Let me be clear: I am not arguing that the Democrats should trim their sails and be more "centrist."  In fact, I think the whole "centrist" versus "liberal" labels that continue to characterize the debate within the Democratic Party misses the mark.  Too often, the "centrist" label seems to mean compromise for compromise sake, whereas on issues like health care, energy, education and tackling poverty, I don't think Democrats have been bold enough.  But I do think that being bold involves more than just putting more money into existing programs and will instead require us to admit that some existing programs and policies don't work very well.  And further, it will require us to innovate and experiment with whatever ideas hold promise (including market- or faith-based ideas that originate from Republicans).
Our goal should be to stick to our guns on those core values that make this country great, show a spirit of flexibility and sustained attention that can achieve those goals, and try to create the sort of serious, adult, consensus around our problems that can admit Democrats, Republicans and Independents of good will.  This is more than just a matter of "framing," although clarity of language, thought, and heart are required.  It's a matter of actually having faith in the American people's ability to hear a real and authentic debate about the issues that matter.
Finally, I am not arguing that we "unilaterally disarm" in the face of Republican attacks, or bite our tongue when this Administration screws up.  Whenever they are wrong, inept, or dishonest, we should say so clearly and repeatedly; and whenever they gear up their attack machine, we should respond quickly and forcefully.  I am suggesting that the tone we take matters, and that truth, as best we know it, be the hallmark of our response. 
This is our President. Time has made him more realist, as I noted in the previous post, but this is what he wants to believe, and why I'm glad he has the job. He gets it.
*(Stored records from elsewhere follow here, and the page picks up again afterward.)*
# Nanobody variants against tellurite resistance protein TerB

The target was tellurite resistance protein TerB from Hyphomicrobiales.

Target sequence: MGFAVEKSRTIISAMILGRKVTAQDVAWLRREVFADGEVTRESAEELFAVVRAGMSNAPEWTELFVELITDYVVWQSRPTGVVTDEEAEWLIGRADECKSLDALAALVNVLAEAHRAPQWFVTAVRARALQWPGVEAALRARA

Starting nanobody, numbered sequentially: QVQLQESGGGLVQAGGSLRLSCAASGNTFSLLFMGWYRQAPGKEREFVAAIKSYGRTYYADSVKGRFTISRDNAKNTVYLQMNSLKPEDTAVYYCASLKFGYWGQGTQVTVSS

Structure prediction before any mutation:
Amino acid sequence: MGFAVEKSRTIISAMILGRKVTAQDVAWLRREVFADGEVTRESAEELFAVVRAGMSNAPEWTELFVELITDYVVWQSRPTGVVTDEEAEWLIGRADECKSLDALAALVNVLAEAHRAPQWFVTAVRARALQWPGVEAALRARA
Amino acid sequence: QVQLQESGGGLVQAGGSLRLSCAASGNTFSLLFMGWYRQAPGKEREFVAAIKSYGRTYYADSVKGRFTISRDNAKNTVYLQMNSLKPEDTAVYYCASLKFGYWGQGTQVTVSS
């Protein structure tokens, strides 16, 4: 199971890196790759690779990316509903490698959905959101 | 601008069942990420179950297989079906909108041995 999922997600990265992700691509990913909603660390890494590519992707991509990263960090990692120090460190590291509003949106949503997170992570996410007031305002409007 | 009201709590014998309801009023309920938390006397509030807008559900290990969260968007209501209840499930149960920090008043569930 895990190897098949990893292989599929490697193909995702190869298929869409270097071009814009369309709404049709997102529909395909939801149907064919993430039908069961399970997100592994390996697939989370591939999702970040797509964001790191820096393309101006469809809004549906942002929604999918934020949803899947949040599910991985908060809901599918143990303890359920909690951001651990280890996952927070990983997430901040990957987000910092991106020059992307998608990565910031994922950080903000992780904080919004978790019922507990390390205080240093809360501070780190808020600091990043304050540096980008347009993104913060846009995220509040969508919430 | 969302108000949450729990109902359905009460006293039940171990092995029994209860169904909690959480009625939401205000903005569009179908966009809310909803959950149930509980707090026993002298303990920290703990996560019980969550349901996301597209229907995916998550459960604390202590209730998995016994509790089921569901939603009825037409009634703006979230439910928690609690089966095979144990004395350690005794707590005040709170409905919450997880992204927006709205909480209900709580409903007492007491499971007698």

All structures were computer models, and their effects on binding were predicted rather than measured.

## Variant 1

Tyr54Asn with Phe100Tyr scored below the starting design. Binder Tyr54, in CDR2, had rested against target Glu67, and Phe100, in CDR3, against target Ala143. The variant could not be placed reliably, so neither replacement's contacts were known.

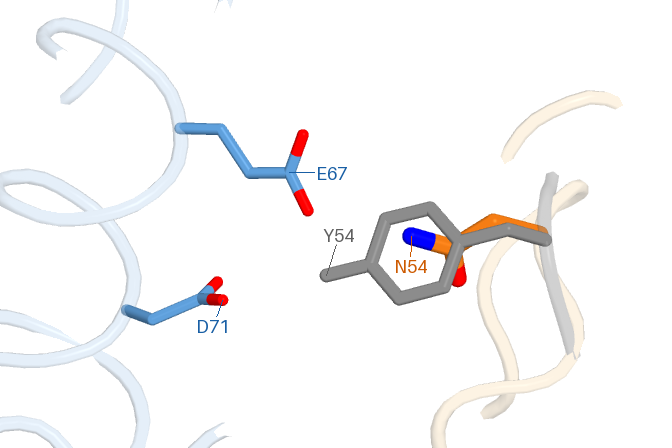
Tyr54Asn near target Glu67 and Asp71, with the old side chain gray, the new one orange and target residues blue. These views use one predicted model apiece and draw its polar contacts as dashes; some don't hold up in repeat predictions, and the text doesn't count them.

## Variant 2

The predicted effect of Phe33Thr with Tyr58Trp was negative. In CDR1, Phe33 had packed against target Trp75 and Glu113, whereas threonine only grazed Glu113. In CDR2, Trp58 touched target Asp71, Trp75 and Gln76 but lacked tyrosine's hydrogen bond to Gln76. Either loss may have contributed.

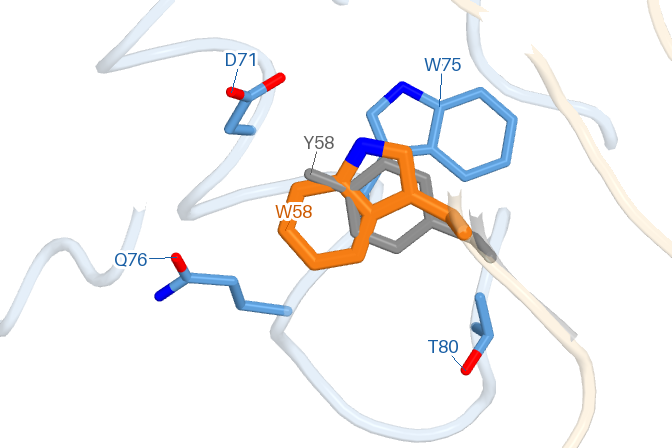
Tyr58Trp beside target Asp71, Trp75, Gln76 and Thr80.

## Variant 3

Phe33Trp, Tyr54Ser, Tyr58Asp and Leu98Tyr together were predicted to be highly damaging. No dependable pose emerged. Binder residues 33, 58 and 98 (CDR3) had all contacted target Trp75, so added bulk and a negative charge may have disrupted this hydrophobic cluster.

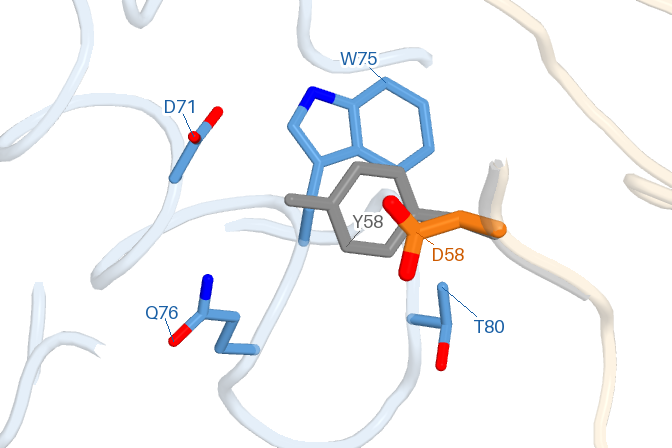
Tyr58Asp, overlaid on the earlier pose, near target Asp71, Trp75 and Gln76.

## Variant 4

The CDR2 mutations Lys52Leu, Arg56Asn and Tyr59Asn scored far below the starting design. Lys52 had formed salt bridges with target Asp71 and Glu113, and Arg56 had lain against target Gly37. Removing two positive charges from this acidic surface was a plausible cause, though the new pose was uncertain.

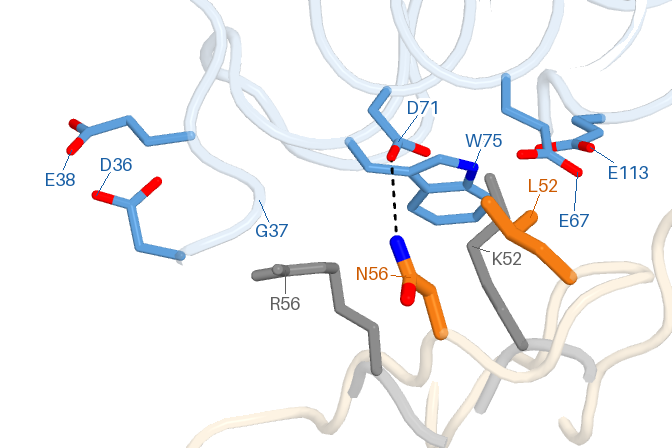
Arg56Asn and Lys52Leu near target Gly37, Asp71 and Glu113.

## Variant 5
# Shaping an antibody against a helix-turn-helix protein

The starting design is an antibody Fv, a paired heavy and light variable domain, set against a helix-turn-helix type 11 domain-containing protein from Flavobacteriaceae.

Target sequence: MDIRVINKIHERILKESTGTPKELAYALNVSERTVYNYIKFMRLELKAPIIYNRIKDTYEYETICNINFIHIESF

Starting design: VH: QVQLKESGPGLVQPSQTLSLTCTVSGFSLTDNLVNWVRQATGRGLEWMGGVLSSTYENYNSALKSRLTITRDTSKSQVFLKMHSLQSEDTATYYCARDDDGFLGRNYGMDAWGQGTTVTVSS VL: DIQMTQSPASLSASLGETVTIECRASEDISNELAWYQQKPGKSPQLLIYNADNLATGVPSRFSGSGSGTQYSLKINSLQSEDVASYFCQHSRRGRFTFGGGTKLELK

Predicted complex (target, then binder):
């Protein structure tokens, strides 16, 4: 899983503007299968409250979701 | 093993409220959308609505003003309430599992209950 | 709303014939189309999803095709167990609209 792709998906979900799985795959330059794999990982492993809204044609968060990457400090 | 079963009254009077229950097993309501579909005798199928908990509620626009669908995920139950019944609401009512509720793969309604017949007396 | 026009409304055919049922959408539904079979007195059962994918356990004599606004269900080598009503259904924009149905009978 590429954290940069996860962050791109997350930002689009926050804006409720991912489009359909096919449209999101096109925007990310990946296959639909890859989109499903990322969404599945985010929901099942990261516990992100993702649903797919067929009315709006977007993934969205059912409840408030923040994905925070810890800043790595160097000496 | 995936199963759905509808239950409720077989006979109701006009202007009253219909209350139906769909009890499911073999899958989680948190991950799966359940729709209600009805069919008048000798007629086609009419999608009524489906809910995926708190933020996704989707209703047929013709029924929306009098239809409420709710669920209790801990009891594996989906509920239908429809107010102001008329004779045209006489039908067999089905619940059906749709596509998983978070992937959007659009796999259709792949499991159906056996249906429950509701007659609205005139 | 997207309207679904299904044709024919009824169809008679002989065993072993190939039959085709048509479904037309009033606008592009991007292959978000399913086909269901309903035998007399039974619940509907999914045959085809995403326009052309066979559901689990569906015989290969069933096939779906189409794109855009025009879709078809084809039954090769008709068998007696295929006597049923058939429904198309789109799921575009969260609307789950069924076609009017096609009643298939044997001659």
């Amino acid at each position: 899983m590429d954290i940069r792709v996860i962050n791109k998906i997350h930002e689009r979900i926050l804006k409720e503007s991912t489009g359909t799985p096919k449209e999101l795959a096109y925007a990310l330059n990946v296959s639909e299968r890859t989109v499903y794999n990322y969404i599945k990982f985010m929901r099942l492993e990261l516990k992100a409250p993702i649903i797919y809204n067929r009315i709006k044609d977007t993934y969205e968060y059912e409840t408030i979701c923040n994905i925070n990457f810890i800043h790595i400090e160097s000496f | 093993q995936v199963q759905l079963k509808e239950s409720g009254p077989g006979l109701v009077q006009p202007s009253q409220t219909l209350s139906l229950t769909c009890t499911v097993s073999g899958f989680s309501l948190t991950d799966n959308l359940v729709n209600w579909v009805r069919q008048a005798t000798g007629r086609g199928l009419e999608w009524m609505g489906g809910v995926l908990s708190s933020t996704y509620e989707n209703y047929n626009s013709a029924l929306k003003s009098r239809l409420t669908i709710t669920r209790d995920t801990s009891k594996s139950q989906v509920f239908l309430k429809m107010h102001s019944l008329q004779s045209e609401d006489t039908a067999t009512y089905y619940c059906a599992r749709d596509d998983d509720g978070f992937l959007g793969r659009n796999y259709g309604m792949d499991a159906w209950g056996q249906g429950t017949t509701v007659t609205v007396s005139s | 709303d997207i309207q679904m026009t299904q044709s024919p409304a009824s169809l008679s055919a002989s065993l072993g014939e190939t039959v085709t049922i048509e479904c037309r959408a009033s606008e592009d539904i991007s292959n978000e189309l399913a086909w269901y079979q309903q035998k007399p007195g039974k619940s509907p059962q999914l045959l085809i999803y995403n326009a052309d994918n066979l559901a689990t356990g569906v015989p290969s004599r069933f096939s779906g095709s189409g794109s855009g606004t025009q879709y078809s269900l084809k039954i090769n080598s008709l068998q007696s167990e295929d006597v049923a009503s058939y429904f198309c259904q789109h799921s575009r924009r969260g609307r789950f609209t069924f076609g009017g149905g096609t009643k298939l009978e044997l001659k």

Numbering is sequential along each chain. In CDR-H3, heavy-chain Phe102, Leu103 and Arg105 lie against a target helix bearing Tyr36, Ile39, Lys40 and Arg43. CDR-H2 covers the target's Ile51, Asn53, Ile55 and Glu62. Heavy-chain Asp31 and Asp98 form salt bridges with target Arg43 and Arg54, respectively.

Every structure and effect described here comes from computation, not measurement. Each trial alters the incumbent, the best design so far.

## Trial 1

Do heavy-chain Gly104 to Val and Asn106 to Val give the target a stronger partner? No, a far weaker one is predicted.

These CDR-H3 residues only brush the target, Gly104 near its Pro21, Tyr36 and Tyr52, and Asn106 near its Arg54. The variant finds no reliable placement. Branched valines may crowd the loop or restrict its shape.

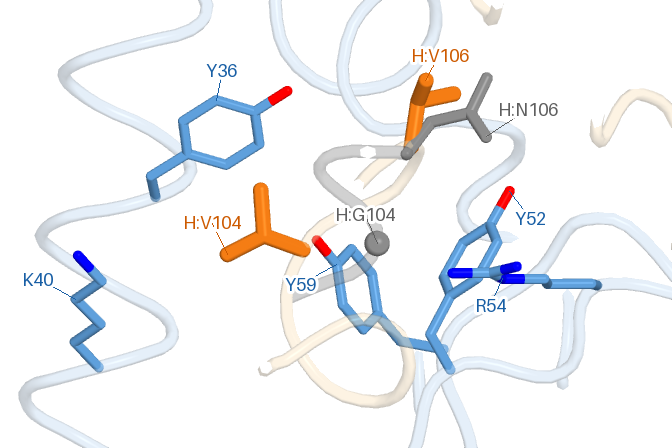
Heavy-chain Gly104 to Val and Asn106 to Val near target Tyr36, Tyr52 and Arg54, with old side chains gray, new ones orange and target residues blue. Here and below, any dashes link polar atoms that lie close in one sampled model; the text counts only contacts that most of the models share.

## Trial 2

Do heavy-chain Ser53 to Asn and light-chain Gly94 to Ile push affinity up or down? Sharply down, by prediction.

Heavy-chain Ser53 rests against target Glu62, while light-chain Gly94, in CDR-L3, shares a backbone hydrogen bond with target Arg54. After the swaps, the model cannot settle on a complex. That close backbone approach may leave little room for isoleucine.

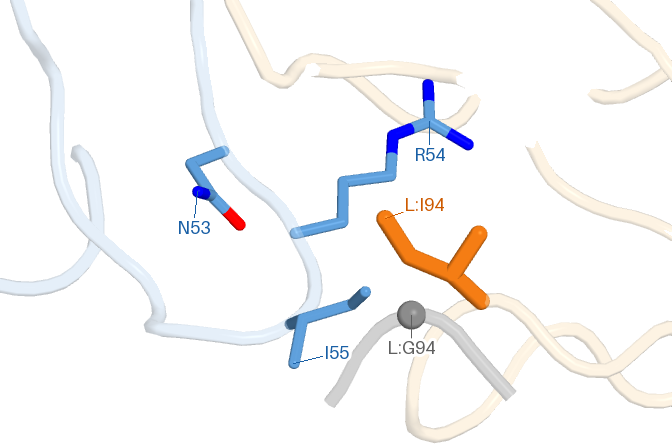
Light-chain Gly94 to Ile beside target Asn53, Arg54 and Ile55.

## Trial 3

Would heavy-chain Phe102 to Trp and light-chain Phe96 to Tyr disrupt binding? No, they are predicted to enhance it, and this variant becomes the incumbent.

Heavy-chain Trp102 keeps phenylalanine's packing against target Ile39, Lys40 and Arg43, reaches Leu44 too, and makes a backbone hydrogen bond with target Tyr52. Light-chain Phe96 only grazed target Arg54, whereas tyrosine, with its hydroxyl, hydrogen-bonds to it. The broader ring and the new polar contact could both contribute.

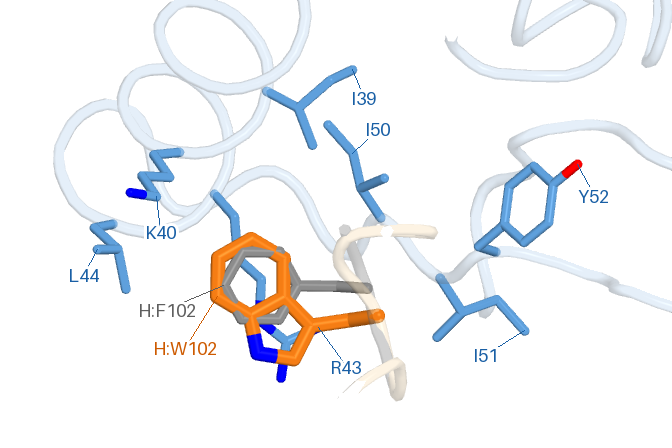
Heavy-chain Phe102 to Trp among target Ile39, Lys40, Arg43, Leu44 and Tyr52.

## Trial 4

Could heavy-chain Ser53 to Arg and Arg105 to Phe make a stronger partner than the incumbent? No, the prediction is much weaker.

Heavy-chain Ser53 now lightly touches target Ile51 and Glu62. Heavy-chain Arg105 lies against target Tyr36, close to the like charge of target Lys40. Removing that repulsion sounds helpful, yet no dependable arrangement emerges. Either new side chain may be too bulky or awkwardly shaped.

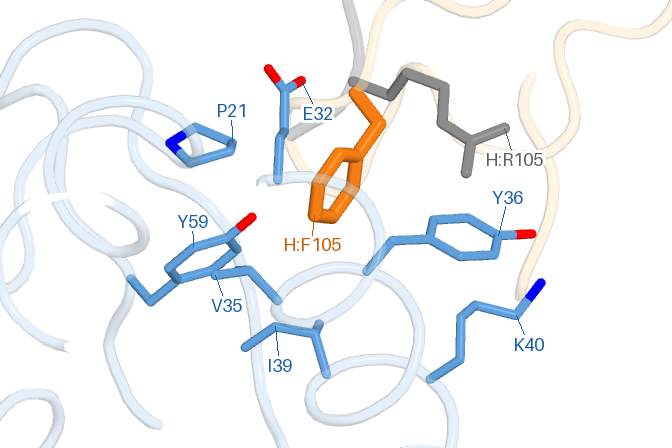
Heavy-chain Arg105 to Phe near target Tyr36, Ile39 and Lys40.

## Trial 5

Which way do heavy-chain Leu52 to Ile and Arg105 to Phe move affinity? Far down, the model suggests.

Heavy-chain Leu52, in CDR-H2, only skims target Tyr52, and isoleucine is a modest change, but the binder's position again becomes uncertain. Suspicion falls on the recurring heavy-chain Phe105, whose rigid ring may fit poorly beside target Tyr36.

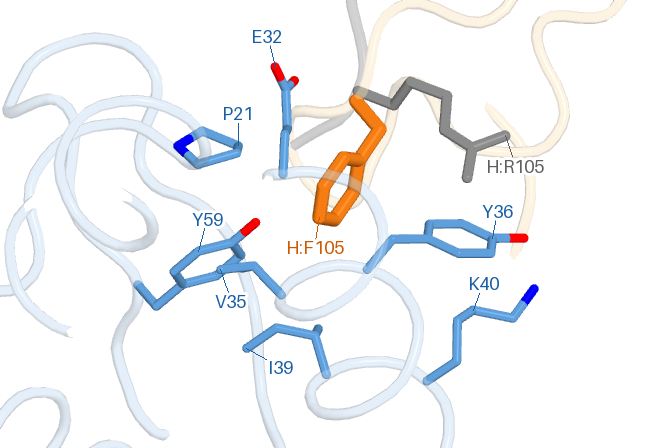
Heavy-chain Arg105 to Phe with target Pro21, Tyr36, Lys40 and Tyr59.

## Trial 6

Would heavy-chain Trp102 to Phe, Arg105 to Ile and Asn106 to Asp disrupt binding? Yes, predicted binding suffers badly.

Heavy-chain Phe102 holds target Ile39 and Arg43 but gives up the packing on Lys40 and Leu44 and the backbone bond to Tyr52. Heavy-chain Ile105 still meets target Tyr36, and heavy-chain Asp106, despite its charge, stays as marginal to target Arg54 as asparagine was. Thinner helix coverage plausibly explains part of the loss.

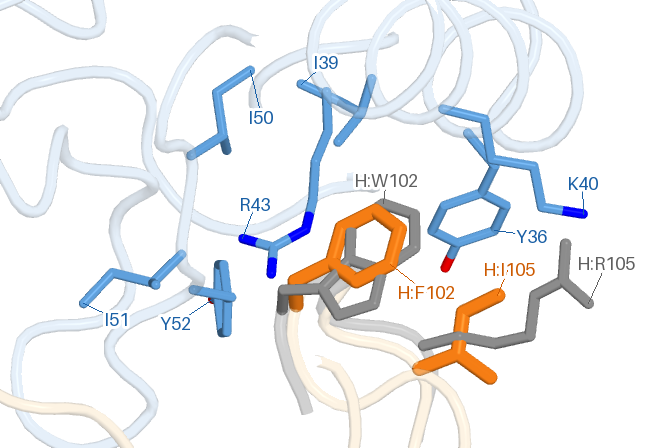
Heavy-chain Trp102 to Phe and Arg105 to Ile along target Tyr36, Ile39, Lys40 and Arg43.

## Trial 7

Honesty and Education in Campaigns

There was an unfortunate pattern during the 2008 campaign of Obama "dumbing down"- specific rhetoric on policy was ignored by the media, and his honest statements about occasional home discord or leaving socks around weren't effective at showing him to be a real person, so he stopped making them. For as much as we prefer people who are kind and honest, the results show that being ruthless is the true path to power - just look at the characters in "All the Devils Are Here," which I read yesterday. That's why the charge of Obama mania was so accurate - in simplifying a message for the masses, Obama (and Palin) both took an individually correct path that, in sum, hurt the entire election process.

I believe that candidates and their campaigns should treat each race as a learning/education opportunity for the public, so that people are empowered to understand issues as they learn who will represent them best.